Straycatstrut · 10/10/2019 11:50

*I agree to be careful of his mum.

She might just want to make sure that she can see the kids & therefore him.*

This. You need to take this seriously OP. When me & ex split up, exMIL was my best friend - it was only because she didn't want me to move back to my hometown (many many miles away) with her Grandkids. As soon as she found out that's what I was planning she stormed round and went ape and scared the hell out of my 6yo screaming things in front of him like "He'll be leaving all his friends! He'll have to go to a huge horrible new school, be terrified, be bullied for being new!"

He moved schools, made friends the first day (still his best friends months later) and absolutely adores it. So many special activies, days and clubs, amazing teachers, huge countryside grounds, you can see for miles, it's beautiful (last school was surrounded by a council estate, none stop trouble).

By the way I really do recommend moving a long way away and starting a quiet new life, it's done wonders for us. Good luck with everything xx

3dogs2cats · 10/10/2019 11:52

Well done to you. This guy is an arse. I’m a bit worried that you may be thinking 5his will teach him a lesson and then you can start again. It won’t and you can’t. He would just be adding that you called the Police on him, or getting you to retract your statement and getting you charged. They all have the same dick moves. You on the other hand sound really nice. I am so glad you have a house to go to. Take care. Do the Freedom programme and have very high standards for anyone new..
Good luck with the babe.

Sarajandb · 10/10/2019 11:58

Girl well done... don't go back get a restraining order... most certainly get your stuff out every last bit or its something he has hold over you and you wont see it again... video it yes for sure for evidence. and get back up of the items belonging to you receipt of crib confirmation from your parents of purchase of items. But in all honesty i highly doubt you will need it your taking children's belongings and personal items they wont bat an eye lid. Good Luck x

Sweetpeach3 · 10/10/2019 12:16

Thank you all for your messages! Means a lot. I'm gutted I didn't video it but he has cctv all around his house and his doorbell and I have the builders company name so I SHOULD/hopefully be okay. I didn't touch anything of his or take anything it's literally just my items and I sorted the dog out for him
Just hope he buggars off now or the police actually do something about it now iv spoken up xx

OP posts:
Tonnerre · 10/10/2019 12:17

I suspect he won't be too interested in seeing the children, he's almost certainly too lazy and will be too busy pursuing the potential mother of child no. 8. It might be worth registering with the CMA - you won't get maintenance, but it will cause him a bit of aggravation.

NearlyGranny · 10/10/2019 12:37

Good work! Now you just need to go strict no contact and report any attempts at contact.

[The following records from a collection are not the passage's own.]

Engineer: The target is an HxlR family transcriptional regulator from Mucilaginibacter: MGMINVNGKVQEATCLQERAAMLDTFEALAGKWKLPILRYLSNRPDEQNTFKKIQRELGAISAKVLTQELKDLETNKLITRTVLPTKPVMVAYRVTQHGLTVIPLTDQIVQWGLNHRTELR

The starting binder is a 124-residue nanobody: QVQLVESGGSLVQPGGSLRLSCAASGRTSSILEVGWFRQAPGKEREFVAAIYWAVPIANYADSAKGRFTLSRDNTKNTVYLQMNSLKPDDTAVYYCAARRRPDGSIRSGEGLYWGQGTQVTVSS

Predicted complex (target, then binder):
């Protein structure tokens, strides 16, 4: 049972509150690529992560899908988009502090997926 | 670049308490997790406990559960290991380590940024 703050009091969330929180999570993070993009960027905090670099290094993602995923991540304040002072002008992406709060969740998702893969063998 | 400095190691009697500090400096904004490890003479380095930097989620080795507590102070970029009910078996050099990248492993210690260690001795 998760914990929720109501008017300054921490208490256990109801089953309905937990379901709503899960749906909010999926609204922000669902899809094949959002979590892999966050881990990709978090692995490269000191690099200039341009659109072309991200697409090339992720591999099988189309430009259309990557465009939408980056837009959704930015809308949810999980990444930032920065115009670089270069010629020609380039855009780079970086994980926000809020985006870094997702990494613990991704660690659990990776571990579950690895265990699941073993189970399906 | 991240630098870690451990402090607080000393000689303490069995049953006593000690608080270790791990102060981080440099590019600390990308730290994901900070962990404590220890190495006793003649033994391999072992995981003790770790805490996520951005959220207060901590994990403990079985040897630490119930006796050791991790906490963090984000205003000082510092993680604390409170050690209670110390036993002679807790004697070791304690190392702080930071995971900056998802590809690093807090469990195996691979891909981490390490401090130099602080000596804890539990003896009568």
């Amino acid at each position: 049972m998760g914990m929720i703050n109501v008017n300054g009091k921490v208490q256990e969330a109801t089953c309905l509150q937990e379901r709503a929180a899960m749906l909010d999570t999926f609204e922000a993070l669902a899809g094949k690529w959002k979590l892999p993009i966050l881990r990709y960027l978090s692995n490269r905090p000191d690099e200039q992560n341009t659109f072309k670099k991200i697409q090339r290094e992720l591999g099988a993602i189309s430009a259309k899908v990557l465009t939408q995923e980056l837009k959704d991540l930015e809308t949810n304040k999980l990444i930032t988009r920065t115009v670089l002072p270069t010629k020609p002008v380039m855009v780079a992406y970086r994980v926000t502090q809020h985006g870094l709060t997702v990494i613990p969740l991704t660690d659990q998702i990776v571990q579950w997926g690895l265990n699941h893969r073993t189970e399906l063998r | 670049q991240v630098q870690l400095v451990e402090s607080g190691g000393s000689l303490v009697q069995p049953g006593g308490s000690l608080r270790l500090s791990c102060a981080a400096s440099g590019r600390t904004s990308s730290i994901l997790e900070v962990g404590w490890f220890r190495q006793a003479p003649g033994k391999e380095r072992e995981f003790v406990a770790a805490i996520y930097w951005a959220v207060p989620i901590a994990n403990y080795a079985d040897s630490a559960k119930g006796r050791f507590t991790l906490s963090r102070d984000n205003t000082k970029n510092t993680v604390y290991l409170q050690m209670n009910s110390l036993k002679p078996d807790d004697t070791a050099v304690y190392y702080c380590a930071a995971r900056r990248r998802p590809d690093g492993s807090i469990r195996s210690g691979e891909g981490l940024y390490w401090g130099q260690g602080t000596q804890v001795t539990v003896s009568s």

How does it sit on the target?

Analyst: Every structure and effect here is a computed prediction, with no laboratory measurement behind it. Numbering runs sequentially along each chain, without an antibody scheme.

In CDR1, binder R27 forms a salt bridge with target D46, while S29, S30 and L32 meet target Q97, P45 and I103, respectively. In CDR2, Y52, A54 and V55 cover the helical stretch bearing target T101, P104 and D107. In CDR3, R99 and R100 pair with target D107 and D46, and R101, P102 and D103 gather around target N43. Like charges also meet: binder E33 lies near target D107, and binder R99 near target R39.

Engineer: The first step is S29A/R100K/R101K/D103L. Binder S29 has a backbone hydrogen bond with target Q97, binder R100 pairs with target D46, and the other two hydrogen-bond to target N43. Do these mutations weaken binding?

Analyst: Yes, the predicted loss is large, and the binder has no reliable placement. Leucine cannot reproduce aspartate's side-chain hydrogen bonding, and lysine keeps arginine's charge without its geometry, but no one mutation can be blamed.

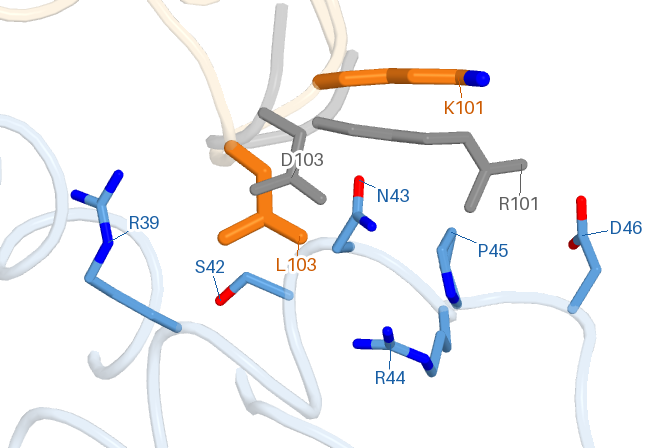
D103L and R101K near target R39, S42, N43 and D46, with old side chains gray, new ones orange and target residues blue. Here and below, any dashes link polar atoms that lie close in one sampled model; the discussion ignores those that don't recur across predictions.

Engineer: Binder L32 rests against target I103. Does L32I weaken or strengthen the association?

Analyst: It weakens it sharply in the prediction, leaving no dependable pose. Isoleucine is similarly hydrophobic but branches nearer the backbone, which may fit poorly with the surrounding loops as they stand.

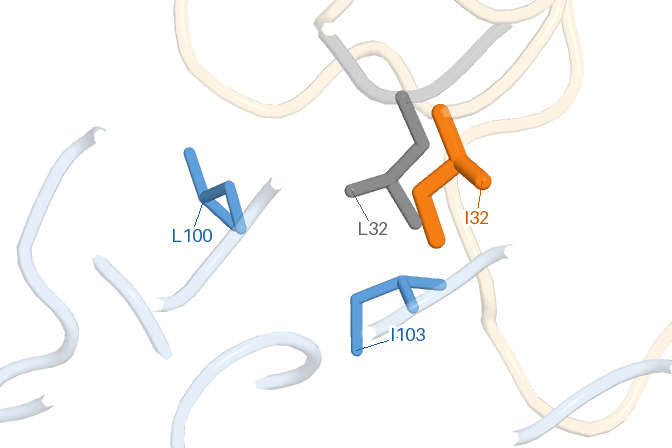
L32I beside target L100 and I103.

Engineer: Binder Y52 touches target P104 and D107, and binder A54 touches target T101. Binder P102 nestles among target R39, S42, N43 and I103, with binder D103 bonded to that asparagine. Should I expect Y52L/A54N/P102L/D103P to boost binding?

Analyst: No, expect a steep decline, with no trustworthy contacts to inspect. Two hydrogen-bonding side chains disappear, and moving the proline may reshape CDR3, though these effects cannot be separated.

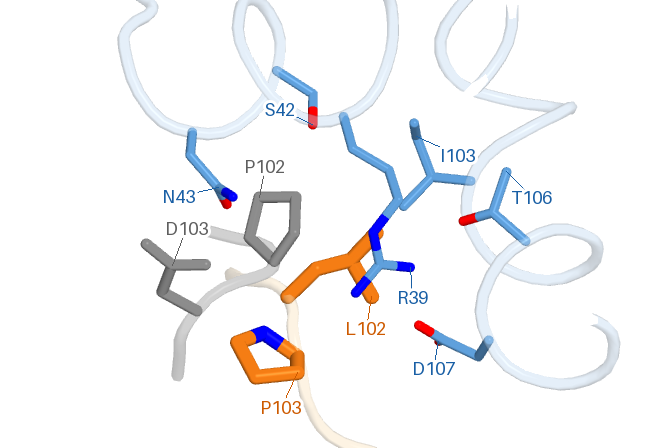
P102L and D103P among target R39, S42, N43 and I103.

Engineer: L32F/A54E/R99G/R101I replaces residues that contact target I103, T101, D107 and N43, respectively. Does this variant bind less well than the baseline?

He will almost certainly try to 'hoover' you in again on the hope that he can put pressure on you to drop charges.

These abusers do not change; words are fine but actions are what matter. Beware of him using his mother as a way to get through to you. Ignore tales of his broken heart or suicidal grief over you and the children. It's all about control.

Have you seen all the advice on the Women's Aid website? Their Survivors Forum has people who are going through the same or have got through it.

Good luck and stay free!

MrGsFancyNewVagina · 10/10/2019 12:57

The CCTV is perfect. That’s great Sweetpeach3.

Jux · 10/10/2019 12:57

How muc effort did he make to keep up contact with his other kids? That's about how much effort he'll put into seeing yours.

Princessfaffalot · 10/10/2019 13:04

Well done! You are so strong to have done this. Be prepared for him to beg and plead, promise you the earth etc to try and get you back but don’t listen to any of it...he’s an abuser and always will be. Also be wary of his mum, she might pretend to be on your side but she’s his mum...her loyalties will lay with him no matter how much of a shit he is.